## Exercise goal
Scan the entries below, and for each line that includes the word "chain", make a copy.

## Data listing
•••
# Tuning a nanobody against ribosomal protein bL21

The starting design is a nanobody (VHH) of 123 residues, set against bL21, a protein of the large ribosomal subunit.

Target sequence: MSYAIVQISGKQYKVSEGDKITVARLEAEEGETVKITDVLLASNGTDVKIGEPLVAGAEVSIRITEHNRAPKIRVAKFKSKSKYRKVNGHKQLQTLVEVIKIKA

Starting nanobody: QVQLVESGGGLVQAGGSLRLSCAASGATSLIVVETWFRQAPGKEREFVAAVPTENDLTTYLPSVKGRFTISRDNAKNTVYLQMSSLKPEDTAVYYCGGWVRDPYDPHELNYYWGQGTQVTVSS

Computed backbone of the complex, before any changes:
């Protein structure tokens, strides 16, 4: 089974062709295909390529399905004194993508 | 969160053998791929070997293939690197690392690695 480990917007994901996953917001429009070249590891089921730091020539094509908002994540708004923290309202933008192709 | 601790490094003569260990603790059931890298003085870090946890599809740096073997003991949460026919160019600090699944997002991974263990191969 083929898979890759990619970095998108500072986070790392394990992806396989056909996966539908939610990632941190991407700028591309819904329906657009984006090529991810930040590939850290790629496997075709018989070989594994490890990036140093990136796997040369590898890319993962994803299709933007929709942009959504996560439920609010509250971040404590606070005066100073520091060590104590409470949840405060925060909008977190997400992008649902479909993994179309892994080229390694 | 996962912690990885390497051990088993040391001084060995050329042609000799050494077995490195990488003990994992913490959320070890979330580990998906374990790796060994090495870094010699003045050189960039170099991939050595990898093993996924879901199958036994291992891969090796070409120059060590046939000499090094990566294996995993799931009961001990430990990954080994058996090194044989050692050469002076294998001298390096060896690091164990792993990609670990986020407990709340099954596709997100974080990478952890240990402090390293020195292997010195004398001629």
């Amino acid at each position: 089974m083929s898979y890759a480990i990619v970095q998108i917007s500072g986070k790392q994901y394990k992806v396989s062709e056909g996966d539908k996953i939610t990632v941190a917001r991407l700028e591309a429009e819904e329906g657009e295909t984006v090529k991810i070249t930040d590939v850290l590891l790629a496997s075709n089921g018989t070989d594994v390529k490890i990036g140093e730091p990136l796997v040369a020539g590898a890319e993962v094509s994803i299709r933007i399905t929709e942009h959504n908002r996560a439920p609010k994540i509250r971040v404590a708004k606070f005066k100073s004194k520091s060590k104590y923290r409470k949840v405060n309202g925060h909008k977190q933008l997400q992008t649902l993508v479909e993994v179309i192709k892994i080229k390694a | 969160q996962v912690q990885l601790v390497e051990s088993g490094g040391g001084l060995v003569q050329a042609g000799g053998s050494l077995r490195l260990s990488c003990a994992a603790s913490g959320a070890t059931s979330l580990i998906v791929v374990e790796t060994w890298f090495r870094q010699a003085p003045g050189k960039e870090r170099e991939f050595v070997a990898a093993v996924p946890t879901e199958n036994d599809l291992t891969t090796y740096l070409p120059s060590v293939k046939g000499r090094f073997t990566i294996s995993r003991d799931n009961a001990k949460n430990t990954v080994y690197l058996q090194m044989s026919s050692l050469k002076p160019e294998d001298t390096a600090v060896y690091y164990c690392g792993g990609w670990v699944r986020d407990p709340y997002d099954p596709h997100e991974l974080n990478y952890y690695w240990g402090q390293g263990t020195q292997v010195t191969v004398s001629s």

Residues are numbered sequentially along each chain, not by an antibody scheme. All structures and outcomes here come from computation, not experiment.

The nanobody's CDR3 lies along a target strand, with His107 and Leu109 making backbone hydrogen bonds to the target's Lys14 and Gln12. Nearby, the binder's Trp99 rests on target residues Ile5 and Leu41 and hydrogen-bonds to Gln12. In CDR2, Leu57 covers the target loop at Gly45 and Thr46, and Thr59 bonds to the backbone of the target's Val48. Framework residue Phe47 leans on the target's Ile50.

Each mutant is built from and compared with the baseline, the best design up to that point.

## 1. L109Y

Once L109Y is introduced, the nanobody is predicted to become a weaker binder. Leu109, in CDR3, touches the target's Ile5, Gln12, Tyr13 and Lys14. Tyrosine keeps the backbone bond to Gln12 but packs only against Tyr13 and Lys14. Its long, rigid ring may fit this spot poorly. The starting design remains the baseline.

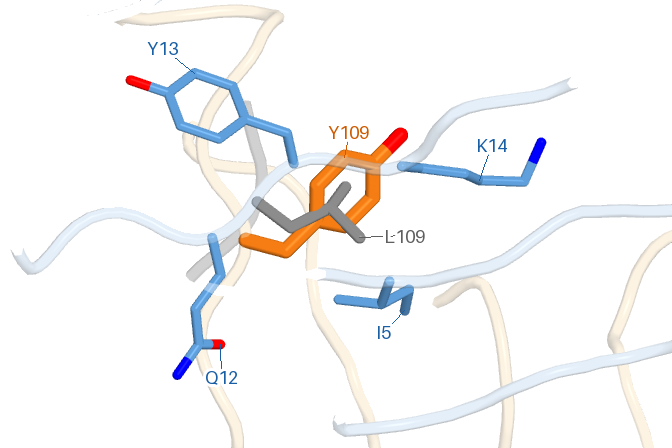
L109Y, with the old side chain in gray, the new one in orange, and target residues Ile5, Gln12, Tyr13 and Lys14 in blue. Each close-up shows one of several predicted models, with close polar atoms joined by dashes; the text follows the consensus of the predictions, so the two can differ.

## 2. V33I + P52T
•••
## Answer for this exercise
Residues are numbered sequentially along each chain, not by an antibody scheme. All structures and outcomes here come from computation, not experiment.
L109Y, with the old side chain in gray, the new one in orange, and target residues Ile5, Gln12, Tyr13 and Lys14 in blue. Each close-up shows one of several predicted models, with close polar atoms joined by dashes; the text follows the consensus of the predictions, so the two can differ.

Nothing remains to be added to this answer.